_Problem to solve:_
From the entries, filter out every line that lacks "molybdenum" and copy the rest.

_Records:_
[Start of section]

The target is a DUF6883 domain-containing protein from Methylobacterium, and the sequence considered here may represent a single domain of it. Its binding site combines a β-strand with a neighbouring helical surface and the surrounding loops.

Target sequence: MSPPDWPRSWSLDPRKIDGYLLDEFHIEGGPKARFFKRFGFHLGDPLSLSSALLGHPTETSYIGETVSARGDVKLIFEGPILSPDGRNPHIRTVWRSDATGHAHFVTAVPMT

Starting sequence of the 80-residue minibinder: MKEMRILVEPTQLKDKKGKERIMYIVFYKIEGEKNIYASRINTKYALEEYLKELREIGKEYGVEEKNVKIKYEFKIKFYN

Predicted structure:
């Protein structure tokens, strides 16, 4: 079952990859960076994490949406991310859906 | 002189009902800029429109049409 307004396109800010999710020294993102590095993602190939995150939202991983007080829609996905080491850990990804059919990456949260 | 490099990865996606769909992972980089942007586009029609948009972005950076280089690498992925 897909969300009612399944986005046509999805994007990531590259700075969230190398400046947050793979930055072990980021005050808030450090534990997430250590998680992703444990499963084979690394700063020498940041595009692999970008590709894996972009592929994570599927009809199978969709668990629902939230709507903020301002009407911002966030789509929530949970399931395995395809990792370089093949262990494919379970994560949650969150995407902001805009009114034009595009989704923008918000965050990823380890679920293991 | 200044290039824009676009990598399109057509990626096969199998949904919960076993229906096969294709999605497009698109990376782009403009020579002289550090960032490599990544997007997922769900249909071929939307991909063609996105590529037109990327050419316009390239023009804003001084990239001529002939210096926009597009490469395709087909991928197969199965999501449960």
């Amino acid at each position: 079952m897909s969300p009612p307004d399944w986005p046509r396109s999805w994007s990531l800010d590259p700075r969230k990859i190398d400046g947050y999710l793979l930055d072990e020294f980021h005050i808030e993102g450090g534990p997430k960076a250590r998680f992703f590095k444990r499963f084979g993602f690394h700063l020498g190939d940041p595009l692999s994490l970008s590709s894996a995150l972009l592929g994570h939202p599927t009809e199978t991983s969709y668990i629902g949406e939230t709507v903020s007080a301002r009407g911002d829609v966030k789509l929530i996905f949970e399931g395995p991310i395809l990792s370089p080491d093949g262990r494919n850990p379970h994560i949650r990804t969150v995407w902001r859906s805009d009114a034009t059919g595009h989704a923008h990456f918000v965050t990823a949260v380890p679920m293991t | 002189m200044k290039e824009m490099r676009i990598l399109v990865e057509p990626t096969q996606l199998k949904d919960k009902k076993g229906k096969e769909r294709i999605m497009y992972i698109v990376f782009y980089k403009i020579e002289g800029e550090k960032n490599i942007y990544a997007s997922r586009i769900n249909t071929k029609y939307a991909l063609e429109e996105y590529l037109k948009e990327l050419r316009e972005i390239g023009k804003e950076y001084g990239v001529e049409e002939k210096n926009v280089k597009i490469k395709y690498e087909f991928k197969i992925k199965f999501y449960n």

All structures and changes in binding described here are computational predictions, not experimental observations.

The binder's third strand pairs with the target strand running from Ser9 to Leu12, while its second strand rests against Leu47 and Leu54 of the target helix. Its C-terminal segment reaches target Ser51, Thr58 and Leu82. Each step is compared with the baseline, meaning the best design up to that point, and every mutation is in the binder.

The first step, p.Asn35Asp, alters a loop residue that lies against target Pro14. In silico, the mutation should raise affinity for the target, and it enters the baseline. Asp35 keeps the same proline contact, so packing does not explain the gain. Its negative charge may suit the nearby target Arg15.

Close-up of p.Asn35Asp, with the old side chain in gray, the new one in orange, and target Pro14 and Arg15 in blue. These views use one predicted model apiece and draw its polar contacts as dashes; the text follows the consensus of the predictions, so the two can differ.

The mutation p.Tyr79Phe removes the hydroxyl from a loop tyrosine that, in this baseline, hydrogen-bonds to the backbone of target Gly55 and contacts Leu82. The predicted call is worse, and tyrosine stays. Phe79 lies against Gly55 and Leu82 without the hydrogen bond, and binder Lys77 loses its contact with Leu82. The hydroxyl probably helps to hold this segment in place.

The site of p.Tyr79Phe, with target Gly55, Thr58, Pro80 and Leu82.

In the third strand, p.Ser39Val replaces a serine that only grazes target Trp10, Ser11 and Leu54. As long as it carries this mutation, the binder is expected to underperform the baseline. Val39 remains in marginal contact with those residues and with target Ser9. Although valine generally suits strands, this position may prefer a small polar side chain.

[End of section]
[Start of section]

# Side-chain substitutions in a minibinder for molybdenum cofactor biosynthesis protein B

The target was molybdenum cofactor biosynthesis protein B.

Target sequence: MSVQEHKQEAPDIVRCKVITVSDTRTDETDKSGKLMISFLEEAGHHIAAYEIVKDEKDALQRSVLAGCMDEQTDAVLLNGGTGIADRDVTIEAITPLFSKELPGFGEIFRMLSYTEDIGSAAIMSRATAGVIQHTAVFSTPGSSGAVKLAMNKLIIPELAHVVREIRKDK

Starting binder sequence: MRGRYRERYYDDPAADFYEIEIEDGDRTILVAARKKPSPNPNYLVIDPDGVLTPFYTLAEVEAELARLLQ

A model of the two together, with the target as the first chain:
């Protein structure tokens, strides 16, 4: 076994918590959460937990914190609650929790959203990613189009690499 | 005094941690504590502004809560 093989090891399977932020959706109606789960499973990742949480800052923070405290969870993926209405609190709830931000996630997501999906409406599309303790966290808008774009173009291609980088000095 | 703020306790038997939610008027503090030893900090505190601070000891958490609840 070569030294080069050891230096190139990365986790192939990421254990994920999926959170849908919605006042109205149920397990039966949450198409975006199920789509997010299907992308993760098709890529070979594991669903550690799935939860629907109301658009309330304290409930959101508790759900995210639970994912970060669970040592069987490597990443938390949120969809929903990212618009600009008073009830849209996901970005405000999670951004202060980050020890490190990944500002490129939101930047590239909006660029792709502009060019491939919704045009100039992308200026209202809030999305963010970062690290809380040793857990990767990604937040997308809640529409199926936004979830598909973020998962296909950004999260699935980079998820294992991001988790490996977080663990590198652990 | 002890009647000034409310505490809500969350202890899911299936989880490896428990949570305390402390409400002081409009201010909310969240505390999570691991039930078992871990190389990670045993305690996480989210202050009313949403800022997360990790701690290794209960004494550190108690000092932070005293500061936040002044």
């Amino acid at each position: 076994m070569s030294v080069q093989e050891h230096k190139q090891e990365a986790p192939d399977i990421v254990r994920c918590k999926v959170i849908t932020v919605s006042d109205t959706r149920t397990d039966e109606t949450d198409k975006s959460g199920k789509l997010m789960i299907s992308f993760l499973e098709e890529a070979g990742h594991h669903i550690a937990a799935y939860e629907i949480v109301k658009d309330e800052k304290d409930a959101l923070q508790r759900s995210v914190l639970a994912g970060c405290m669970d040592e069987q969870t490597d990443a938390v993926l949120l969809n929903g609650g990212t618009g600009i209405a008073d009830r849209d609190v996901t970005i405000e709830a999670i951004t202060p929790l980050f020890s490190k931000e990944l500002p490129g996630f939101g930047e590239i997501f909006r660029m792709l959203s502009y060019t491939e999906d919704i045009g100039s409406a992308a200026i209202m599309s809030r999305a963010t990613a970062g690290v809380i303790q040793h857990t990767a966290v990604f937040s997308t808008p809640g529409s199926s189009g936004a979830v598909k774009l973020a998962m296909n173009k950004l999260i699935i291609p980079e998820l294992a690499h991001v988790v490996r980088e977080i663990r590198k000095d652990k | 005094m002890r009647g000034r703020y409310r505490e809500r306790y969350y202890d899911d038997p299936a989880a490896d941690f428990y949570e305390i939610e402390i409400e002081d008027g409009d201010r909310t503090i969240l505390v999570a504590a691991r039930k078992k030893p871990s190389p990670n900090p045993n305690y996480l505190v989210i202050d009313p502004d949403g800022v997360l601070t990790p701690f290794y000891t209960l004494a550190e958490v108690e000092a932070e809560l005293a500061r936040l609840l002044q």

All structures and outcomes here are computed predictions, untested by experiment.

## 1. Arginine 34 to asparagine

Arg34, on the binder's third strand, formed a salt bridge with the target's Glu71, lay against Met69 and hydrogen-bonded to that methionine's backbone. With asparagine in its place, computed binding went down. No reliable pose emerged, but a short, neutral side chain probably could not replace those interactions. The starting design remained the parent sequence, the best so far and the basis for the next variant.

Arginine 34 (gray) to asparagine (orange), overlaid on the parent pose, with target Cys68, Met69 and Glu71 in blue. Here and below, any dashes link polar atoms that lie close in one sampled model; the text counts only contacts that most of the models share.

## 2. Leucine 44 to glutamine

[End of section]

_Output below:_
# Side-chain substitutions in a minibinder for molybdenum cofactor biosynthesis protein B
The target was molybdenum cofactor biosynthesis protein B.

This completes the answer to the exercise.